Four-week average likely to surge past 565,000
PRINCETON, NJ -- Gallup's hiring measure for the four weeks ending Jan. 31 fell to -4 from -3 the previous week, suggesting that on Thursday, the Labor Department is likely to report a surge past 565,000 in the seasonally adjusted four-week moving average of jobless claims -- up from 542,500 the previous week.
The surge in the four-week moving average is due in part to the roll-off of some low numbers reported early this year and in part to the continued high level of jobless claims in recent weeks.
Gallup's New Hiring Measure Remains Negative
Gallup's weekly new hiring measure, like its rolling four-week measure, shows that U.S. employees' perceptions of the job situation at their companies remain negative -- at -4 for the week ending Jan 31. In turn, this suggests the job market continues to weaken, with this Thursday's government report of weekly jobless claims likely to remain near or even move slightly higher than last week's 588,000. Still, predicting small changes in weekly claims tends to be difficult given their volatility, particularly when seasonal adjustments are applied to them at this time of year. In this regard, Gallup's four-week moving average of jobless claims is not only a more stable but also a better predictor of actual conditions in the job market.
Jobs Continue to Disappear
Gallup's new hiring measure suggests that the U.S. economy is continuing to lose more than 125,000 jobs each week. Given this context, it might be assumed that the new and unprecedented fiscal stimulus plan moving through Congress would be focused on ways to "slow the bleeding" in the job market and recapture consumer confidence. Unfortunately, most Americans don't seem to think this will be the case, with 78% concerned that the plan will not stimulate the economy quickly enough and only 10% believing it will improve the economy this year.
Congress needs to remember as it works its legislative will that this new stimulus effort needs to be almost as much psychological as economic. Right now, consumers are afraid to spend because they see the economy in a virtual free-fall, and their most reasonable course of action is to hunker down. While substituting government spending for private spending may provide some short-term benefits, behavioral economics suggests that success will be achieved only if this effort can instill in consumers new confidence that the overall economy will soon improve.
In turn, the only way the stimulus plan can really change the current consumer psychology is for the nation's leaders, both on Main Street and on Wall Street, to come to a consensus that the effort will succeed -- creating new jobs and bringing the downward spiral of the economy to a halt. Right now, Americans don't seem to believe the current plan will achieve these goals. If that continues to be the case, then the majority of Americans are likely to be right in their assessment that this unprecedented spending plan will do too little, too late in the face of the current jobs crisis.
Gallup.Com reports on its hiring measure every Tuesday.
Using weekly results for 2008, Gallup's analysis suggests that its hiring measure has a better than 7-in-10 probability of correctly projecting the direction of weekly jobless claims and a better than 8-in-10 probability of predicting the direction of the four-week average of jobless claims.

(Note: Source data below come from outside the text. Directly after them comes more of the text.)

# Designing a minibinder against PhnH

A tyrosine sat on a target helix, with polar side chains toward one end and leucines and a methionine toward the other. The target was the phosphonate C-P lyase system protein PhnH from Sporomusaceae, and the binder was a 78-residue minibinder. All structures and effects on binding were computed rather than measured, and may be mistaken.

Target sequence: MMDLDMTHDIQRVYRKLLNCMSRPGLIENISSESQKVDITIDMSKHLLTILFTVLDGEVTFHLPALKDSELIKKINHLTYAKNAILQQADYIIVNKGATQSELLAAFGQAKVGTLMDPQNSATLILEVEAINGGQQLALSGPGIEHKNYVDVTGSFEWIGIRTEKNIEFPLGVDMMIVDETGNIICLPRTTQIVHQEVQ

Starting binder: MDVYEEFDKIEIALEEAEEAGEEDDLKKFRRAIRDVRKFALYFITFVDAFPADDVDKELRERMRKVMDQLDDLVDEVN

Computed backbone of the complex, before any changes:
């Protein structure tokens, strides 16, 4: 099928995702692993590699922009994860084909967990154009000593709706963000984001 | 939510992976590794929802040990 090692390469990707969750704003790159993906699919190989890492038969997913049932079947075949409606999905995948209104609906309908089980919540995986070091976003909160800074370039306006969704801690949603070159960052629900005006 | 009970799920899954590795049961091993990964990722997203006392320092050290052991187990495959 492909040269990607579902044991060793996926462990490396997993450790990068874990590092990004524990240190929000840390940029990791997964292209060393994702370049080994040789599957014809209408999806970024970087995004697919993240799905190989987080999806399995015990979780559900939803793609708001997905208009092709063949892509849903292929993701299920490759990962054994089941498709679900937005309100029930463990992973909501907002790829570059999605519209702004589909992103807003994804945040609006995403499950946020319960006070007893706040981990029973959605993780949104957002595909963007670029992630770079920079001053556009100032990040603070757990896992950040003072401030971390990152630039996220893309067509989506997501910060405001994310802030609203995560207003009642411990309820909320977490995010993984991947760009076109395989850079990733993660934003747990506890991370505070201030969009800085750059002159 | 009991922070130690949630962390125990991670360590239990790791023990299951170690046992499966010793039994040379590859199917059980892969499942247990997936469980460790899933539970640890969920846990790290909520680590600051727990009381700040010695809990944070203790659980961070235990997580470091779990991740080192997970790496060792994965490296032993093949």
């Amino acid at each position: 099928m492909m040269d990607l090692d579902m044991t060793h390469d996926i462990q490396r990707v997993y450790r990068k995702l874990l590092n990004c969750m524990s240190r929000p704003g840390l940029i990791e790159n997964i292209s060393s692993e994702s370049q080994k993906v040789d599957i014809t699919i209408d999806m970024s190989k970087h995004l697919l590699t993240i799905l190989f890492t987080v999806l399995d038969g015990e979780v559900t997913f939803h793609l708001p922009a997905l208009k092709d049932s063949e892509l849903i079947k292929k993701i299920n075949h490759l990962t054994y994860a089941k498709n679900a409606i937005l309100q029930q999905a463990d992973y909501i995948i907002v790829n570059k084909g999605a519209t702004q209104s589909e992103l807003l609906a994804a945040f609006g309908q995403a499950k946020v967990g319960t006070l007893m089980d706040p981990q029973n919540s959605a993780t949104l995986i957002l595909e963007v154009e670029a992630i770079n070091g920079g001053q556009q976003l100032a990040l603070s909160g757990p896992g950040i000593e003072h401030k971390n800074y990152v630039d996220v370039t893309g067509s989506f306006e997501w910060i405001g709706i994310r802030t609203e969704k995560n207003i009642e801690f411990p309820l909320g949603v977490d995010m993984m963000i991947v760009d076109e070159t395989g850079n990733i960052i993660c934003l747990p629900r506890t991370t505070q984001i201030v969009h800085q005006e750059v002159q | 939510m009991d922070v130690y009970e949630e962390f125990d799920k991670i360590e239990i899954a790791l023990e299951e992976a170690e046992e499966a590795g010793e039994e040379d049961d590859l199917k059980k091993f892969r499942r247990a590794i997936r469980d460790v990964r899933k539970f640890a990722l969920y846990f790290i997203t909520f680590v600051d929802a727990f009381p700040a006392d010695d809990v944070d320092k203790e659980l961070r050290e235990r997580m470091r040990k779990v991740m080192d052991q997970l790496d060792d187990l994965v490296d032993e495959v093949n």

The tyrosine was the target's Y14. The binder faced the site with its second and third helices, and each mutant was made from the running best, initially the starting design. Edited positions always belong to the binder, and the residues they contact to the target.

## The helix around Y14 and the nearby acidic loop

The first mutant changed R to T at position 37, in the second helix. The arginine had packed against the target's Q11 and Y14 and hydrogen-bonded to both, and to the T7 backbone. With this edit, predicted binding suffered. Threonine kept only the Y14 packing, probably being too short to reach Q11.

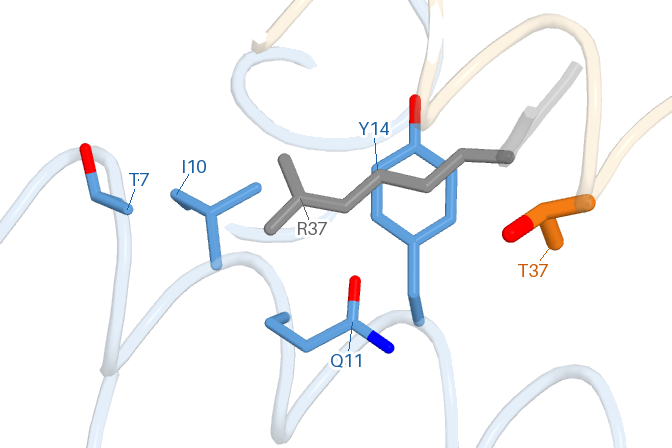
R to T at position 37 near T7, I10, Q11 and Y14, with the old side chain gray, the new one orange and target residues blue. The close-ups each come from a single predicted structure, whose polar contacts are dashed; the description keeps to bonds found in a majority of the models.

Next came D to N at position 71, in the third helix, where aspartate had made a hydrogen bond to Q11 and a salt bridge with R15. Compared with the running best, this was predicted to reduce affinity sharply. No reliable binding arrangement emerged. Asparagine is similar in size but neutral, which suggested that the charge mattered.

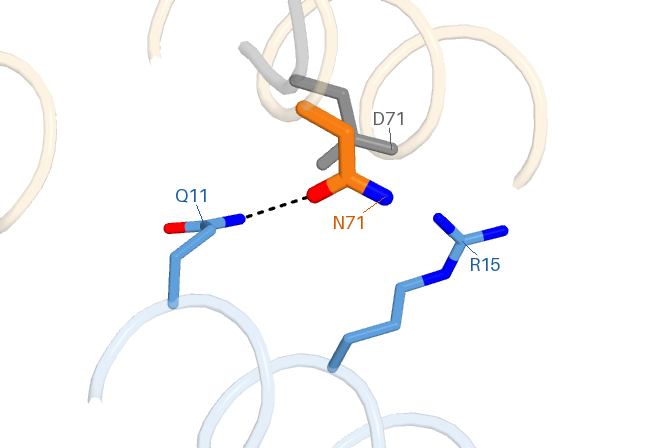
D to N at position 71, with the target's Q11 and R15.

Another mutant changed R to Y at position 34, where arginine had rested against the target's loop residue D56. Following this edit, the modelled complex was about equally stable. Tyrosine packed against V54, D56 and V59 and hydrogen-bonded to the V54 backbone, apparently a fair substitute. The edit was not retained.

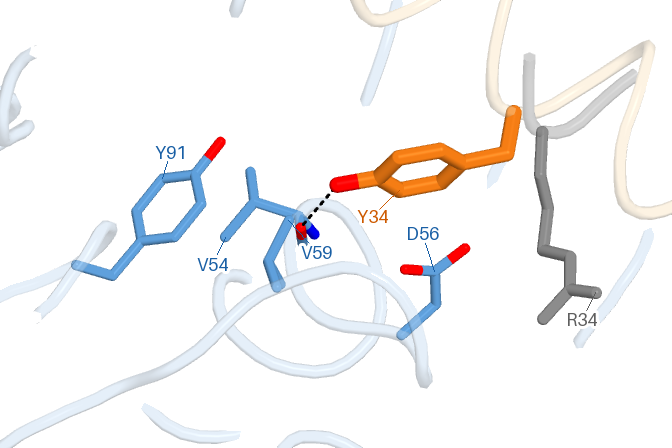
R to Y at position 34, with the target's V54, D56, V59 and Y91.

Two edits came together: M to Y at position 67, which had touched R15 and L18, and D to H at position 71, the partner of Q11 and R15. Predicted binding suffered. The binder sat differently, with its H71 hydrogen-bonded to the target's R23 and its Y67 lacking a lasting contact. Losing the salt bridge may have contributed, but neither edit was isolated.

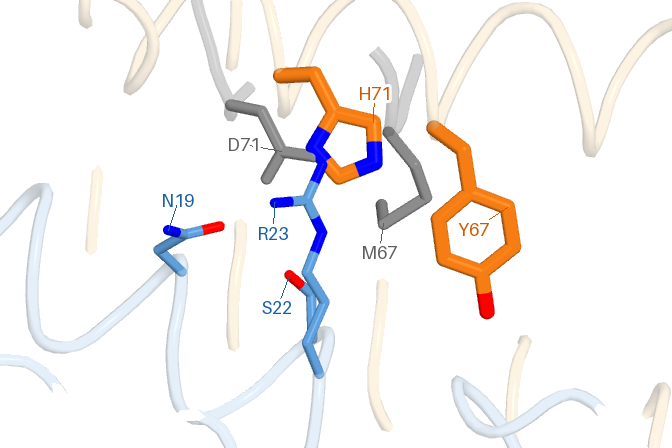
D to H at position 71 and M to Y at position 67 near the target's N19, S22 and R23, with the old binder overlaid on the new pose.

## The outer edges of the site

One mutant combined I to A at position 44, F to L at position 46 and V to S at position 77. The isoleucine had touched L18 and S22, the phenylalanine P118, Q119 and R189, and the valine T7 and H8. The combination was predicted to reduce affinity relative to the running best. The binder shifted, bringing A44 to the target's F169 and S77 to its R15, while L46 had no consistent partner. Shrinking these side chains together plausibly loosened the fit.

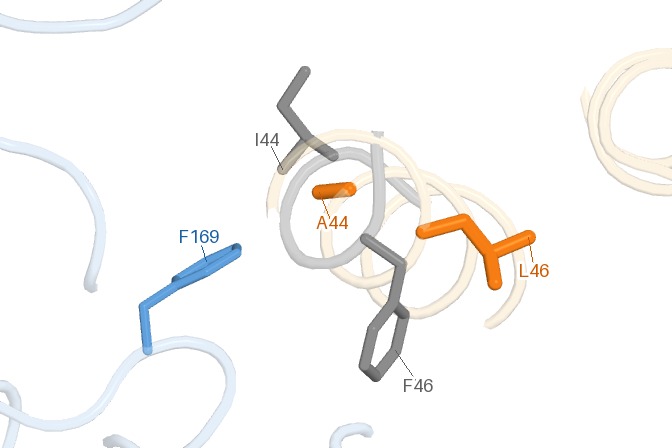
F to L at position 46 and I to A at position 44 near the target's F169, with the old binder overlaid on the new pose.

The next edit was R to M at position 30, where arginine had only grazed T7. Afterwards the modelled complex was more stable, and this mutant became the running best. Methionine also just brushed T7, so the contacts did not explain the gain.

Gallup's hiring measure is based on aggregated interviews with a nationally representative sample of more than 2,000 U.S. workers each week. Gallup asks current full- and part-time employees whether their employers are hiring new people and expanding the size of their workforces, not changing the size of their workforces, or letting people go and reducing the size of their workforces. Gallup's hiring measure is computed by subtracting the "letting go and reducing" percentage from the "hiring and expanding" percentage. The assumption is that employees across the country have a good feel for what's happening in their companies, and that these insider perceptions can yield a meaningful indication of the nation's job situation.
Gallup's Net New Hiring Activity measure was initiated in January 2008. It is an effort to assess U.S. job creation or elimination based on the self-reports of more than 2,000 individual employees aggregated each week about hiring and firing activity at their workplaces. For results based on these samples, the maximum margin of sampling error is ±3 percentage points.
Interviews are conducted with respondents on land-line telephones (for respondents with a land-line telephone) and cellular phones (for respondents who are cell-phone only).
In addition to sampling error, question wording and practical difficulties in conducting surveys can introduce error or bias into the findings of public opinion polls.